I recently started a new project where I decided to adopt writing unit tests for most functions. Prior to this my testing was limited to sporadically writing test "functions" to ensure something worked as expected, and then never bothering to update the test functions, clearly not good.

Now that I've written a fair amount of code, and tests, I'm noticing that I'm writing a lot of tests for my code. My code is generally quite modular, in the sense that I try to code small functions that do something simple, and then chain them together in a larger function as required, again, accepted best practice.

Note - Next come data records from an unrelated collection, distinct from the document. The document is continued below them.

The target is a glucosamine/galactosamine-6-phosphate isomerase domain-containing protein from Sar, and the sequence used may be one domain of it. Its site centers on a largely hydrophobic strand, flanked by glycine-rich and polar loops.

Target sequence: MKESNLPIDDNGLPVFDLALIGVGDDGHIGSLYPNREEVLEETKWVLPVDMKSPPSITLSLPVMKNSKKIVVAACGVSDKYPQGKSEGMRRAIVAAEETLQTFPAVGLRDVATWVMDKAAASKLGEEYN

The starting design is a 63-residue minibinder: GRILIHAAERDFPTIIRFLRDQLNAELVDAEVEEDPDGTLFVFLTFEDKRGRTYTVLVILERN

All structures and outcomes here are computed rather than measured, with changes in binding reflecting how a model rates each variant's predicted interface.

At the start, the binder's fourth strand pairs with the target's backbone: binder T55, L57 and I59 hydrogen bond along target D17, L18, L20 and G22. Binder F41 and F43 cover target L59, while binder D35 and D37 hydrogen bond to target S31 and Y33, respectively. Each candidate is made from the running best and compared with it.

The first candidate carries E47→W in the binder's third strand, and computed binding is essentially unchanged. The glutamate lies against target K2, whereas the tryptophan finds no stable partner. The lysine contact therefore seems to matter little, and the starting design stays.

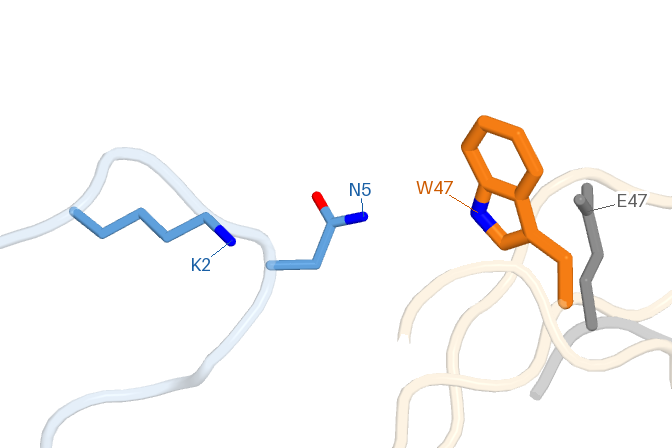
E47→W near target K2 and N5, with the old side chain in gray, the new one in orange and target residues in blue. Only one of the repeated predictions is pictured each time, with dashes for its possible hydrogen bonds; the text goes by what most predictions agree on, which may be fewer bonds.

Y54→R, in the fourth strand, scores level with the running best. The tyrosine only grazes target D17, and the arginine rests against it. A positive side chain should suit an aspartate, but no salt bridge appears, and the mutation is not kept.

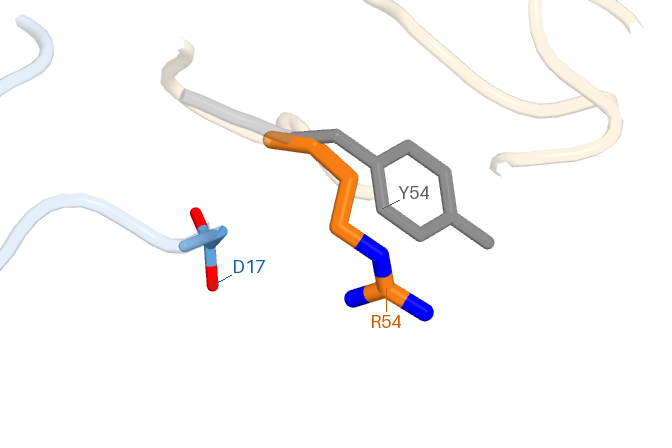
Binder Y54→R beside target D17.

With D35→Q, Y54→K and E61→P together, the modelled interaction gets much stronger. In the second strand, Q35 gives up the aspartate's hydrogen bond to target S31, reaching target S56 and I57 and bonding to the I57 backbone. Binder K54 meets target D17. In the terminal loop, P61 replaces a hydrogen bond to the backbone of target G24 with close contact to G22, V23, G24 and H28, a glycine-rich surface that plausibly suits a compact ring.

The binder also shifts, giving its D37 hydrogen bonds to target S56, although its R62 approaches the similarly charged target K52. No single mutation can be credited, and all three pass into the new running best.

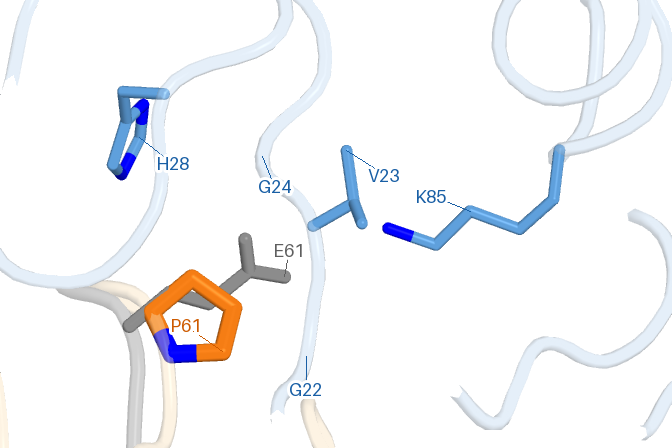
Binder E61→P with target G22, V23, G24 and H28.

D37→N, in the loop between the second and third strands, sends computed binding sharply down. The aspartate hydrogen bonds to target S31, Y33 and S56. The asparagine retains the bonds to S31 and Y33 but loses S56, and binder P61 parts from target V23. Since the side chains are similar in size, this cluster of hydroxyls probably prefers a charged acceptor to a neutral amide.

But, I now end up writing tests for both the individual "building block" functions (quite small tests), as well as tests for the function that chains them together, and testing the result there as well, obviously the result will be different, but since the inputs are similar, I'm duplicating a lot of test code (the setting up the input portions , which are slightly different in each but not by much, since they're not identical I can't just use a text fixture..).

Another concern is I try to adhere quite strictly to test one thing per test, so I write a single test for every different feature within the function, for instance, if there's some extra input that can be passed to the function, but which is optional, I write one version which adds the input, one that doesn't and test them separately. The setup here is again mostly identical except for the input I added, again not exactly the same, so using a fixture doesn't feel "right".

Since this is my first project with everything being fully unit tested, I just wanted to make sure I was doing stuff correctly and that the code duplication in tests is to be expected.. so, my question is: Am I doing things correctly? If not, what should I change?

I code in C and C++.

On a side note, I love the testing itself, I'm far more confident of my code now.

Thanks!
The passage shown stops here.